As for your friends, I would explain to them exactly what IC is and let them know how you feel about long car rides or public places. Talking, in my opinion, is the best thing to do because it lets you relieve any stress you have. :bunny:
RobertJ
03-02-2012, 06:07 AM
I am in the same place you are now as well. I actually had to quit my job last October when my frequency was to the point where I couldn't even drive for more than 10 minutes (and it was a 1 hour drive to work).
The fact that I have a Sports car, made it worse. Its a rough ride, and it jars my bladder.
But I will tell you this. Sometimes you are doing something so exciting, that you will forget about your bladder. Its happened to me on occasions. For instance, a family member of mine came in that I hadn't seen in 4 years.
I did everything the week he was here!
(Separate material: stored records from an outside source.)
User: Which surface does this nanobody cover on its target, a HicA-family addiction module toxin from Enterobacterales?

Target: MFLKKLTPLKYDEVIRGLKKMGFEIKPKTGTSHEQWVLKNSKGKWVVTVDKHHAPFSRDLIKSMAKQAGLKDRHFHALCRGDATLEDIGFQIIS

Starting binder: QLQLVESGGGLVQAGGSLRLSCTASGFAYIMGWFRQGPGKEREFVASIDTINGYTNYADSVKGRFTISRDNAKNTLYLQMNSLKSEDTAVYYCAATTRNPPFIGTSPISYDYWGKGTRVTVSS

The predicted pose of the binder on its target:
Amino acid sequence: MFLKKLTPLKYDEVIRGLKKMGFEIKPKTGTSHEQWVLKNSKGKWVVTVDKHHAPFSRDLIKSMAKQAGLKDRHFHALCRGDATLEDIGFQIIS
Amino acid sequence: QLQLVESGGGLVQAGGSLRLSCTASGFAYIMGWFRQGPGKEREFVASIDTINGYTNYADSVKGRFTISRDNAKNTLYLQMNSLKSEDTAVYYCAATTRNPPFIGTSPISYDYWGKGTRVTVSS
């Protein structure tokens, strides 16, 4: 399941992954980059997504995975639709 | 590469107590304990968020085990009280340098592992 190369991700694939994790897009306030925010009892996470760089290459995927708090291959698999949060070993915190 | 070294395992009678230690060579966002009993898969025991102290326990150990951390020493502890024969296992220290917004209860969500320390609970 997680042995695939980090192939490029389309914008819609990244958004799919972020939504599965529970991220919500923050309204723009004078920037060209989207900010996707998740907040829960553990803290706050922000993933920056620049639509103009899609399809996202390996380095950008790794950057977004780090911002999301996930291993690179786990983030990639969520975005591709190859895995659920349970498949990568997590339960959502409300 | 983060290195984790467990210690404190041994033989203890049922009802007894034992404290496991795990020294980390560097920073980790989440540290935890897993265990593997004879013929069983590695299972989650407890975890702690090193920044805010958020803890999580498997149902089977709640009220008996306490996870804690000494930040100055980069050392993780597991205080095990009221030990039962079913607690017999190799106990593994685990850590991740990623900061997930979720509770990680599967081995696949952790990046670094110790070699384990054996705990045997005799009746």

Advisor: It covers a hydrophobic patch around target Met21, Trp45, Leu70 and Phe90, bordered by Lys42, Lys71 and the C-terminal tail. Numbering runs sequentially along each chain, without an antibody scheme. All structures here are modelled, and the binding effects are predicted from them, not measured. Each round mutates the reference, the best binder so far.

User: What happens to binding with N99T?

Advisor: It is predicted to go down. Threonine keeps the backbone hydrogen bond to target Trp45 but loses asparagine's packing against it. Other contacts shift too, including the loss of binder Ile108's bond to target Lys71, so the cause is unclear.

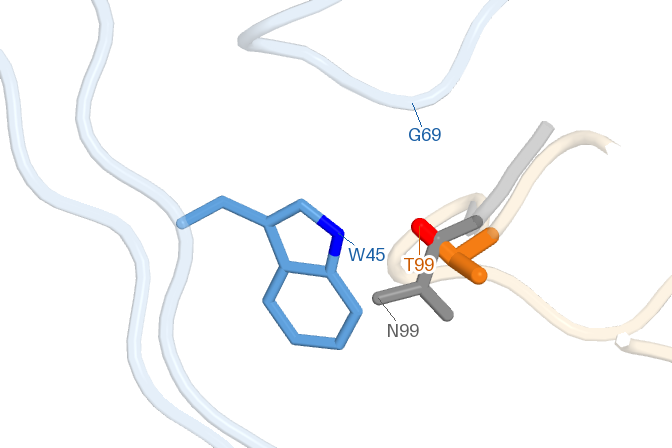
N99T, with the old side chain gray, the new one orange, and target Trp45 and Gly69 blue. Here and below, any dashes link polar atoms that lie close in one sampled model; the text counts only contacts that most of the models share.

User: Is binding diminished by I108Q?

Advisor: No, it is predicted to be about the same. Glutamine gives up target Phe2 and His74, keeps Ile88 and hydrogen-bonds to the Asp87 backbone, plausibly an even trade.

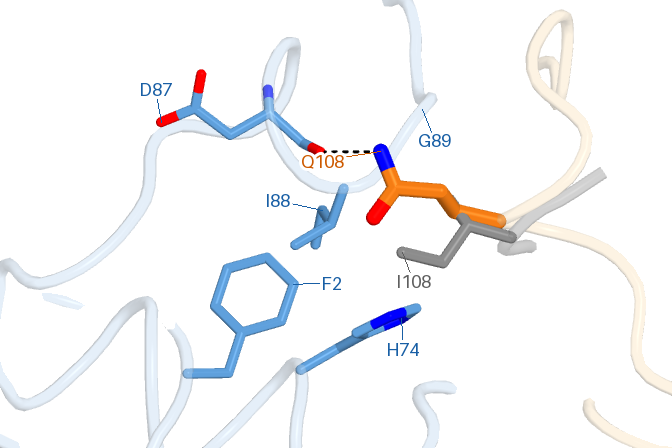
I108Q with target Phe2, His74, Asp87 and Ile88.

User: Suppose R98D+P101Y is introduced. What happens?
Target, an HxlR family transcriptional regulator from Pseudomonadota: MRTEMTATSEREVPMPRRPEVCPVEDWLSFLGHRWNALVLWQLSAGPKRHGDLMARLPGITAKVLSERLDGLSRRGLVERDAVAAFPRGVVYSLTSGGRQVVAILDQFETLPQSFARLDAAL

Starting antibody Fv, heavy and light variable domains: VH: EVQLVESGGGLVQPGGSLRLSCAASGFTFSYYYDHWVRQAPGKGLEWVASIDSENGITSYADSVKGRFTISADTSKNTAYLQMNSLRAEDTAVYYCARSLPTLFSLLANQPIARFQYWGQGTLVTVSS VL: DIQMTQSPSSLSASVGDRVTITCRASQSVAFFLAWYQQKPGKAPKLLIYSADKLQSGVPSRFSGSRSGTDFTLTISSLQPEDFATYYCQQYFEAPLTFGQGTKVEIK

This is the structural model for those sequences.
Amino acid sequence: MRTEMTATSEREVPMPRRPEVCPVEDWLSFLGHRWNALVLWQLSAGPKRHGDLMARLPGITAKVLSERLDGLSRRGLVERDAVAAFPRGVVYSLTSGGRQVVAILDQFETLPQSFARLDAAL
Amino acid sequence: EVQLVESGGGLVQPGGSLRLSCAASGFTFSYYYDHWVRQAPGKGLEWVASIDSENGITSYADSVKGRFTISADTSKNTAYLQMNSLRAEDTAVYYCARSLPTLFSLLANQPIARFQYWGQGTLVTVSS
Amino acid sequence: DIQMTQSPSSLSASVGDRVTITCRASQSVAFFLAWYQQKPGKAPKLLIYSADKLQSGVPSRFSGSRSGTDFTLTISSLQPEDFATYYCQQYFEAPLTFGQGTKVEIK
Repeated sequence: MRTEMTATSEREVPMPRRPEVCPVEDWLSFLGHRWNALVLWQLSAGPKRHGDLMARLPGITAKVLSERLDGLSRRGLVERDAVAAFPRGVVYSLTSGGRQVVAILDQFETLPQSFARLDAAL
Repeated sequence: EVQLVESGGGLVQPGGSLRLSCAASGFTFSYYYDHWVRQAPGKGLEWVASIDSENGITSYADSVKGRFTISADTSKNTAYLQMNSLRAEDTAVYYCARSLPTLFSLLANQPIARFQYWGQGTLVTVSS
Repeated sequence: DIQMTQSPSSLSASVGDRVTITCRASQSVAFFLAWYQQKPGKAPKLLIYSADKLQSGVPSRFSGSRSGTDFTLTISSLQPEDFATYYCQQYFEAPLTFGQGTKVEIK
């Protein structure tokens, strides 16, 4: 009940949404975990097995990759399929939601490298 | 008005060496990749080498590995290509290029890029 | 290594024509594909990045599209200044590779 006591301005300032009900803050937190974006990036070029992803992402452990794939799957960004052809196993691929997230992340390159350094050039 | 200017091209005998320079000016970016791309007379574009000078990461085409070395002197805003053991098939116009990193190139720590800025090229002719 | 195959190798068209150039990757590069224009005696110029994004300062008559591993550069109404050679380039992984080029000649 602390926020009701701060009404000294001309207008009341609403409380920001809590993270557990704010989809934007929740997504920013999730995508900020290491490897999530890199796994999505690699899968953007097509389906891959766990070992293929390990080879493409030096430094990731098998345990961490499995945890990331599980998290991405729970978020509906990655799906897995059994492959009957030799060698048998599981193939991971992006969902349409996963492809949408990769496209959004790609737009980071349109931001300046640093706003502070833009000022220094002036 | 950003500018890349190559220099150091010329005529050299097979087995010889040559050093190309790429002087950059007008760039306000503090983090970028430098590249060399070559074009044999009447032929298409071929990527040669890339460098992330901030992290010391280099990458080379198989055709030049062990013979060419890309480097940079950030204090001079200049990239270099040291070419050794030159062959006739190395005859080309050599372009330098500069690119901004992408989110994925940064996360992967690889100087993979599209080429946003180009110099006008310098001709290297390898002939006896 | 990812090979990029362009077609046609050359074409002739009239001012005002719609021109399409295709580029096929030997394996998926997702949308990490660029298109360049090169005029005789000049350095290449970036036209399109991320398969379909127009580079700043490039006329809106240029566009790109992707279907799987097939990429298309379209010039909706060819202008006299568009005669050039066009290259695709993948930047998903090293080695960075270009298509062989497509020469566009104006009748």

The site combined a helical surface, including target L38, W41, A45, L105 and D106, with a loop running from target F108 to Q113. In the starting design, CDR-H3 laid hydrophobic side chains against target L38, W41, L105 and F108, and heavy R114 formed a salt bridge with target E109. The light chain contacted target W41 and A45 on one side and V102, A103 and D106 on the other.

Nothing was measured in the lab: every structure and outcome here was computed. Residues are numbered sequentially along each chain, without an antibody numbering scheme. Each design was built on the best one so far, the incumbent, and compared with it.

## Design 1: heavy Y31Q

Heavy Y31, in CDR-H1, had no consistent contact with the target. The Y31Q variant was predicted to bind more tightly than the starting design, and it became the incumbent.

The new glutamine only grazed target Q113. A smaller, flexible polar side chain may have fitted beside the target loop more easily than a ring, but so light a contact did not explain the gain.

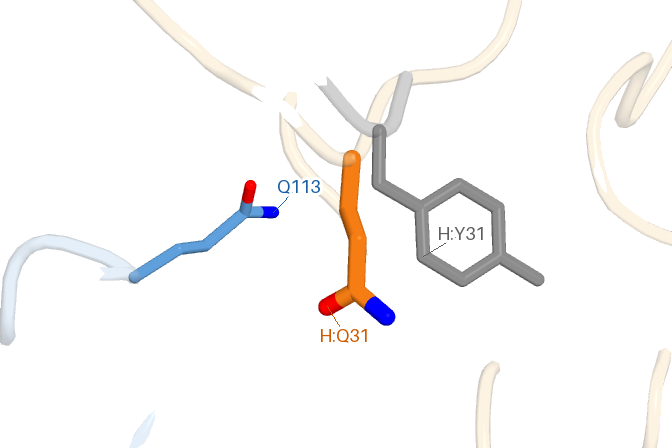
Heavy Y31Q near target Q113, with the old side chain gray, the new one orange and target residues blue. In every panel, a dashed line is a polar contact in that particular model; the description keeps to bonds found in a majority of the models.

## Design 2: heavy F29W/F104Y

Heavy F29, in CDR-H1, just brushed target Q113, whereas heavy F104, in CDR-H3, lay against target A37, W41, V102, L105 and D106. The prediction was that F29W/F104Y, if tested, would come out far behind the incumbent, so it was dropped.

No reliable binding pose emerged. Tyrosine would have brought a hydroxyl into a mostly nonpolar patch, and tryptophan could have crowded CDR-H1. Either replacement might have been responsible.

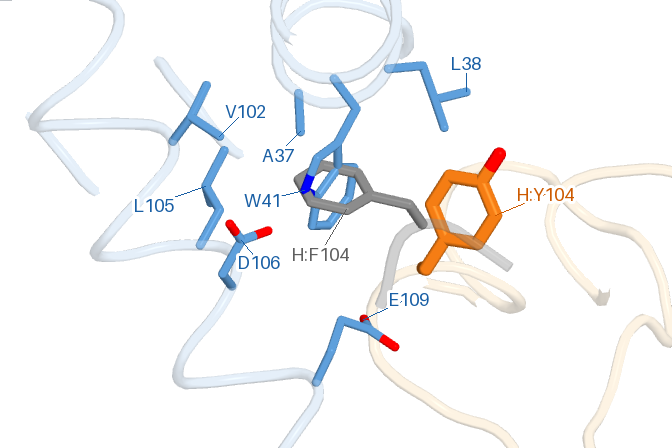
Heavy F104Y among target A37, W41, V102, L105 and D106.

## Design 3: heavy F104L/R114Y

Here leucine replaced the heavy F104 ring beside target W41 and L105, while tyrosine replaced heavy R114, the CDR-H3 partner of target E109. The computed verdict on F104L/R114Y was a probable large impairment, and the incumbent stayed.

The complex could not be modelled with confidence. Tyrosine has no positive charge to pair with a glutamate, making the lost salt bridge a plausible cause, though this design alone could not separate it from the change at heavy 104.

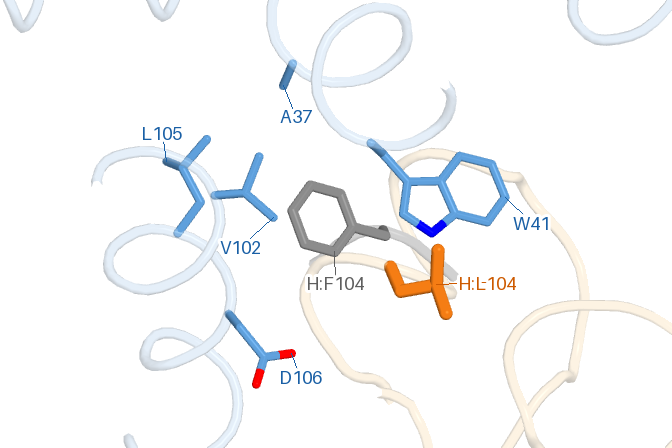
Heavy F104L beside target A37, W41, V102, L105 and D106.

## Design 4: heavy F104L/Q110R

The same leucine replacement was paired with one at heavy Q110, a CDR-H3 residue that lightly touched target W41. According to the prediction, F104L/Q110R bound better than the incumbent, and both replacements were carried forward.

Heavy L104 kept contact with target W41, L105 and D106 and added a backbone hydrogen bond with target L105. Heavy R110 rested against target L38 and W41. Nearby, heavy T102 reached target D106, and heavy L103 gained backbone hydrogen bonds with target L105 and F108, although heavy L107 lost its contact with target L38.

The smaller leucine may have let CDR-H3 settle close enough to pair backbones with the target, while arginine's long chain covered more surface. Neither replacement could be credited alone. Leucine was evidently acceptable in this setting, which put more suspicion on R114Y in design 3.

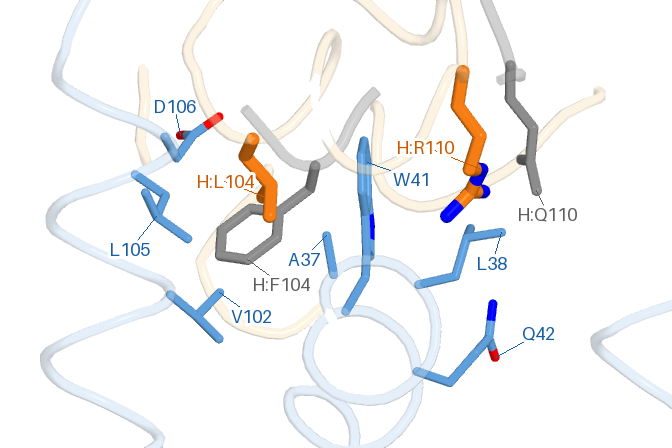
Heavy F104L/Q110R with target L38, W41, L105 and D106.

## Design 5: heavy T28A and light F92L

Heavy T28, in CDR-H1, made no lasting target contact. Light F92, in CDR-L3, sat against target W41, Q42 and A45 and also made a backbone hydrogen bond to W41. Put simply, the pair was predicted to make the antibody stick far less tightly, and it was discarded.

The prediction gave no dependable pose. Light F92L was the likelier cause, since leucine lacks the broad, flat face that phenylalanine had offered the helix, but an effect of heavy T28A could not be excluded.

I was able to drive him around town, go to restaurants (even though I didn't eat), malls etc..
He left a couple of weeks ago, and I'm back to feeling worse again.
RobertJ
03-02-2012, 06:12 AM
I experience basically the same thing you do. My problem is that I'm still in high school.. I try to avoid going places where there are no bathrooms near by and I fear car rides! I ususally bring a little container with me on car rides just in case.
I definitely thing our minds work us up a lot though. Just last week, I was SO nervous to go on a 30 min. car ride, but I brought the little container, and I didn't have to go for almost 3 hours! It might be embarrassing but doing little things like that give you some piece of mind. :)
It's hard in school for me, and that's what I'm struggling with most right now. I always have the urge to go pee, but my teachers are extremely understanding about it.
As for your friends, I would explain to them exactly what IC is and let them know how you feel about long car rides or public places. Talking, in my opinion, is the best thing to do because it lets you relieve any stress you have. :bunny:
You know, me being a guy, I feel even worse about it. I have never seen a guy that had to go to the bathroom every 30 mins. I've worked in offices around many guys, and they always went every few hours. Not only that, IC and Prostatitis are very similar and I feel that's its embarrassing to tell another guy that you have IC or Prostatitis because its not something that a guy my age (30s) should have problems with! Every family member that I've asked , always brushes it off and says "don't worry about your prostate, that's not to worry until you become an old man."
DaniMSC
08-02-2012, 07:03 PM
Robert you're right on about the excitement thing- it's true for me too. When I started a part-time job directing a church choir, I was terrified that IC would be a huge issue. Yes, I ended up having to hold it a lot and that wasn't fun, but I was always so engrossed in directing the rehearsal that my brain was able to override the bladder signals and I'd make it a whole hour without peeing! I'd often show up and leave exhausted as well, but during the rehearsal itself, I was having such a good time that I was able to muscle through.
Also I totally hear what you are saying about being a man who pees a lot...on the one hand, there are less lines for your bathrooms, but on the other, you're right, men typically go way less than women even without IC so it would feel even more exposed for you.
smashley
08-09-2012, 02:15 AM
I believe always having to have a bathroom in signt is an annoyance, but it's not that big of a deal. The big deal is feeling so terrible that you CANT go to the bathroom, CANT stand in a room full of people and CANT go on trips because it's so terribly painfull. Thats the part that hurts me the most. So what if I have to go 100 times a day? But if that 100 times a day means i'm crying on the toilet because the pain and exreemely uncomfortable sesations of urgency, THATS what makes me so depressed. People don't understand, you FEEL absolutely terrible. They just think oh if I had to goo a liytle extra it wouldn't be a bug deal, because its not and eventhough thats part of the illness, its not the reason most of us dont go out. If I can barely get off the couch and your upset because I can't go to an event with you, then maybe our friendship isn't a true friendship. Thats what I would say!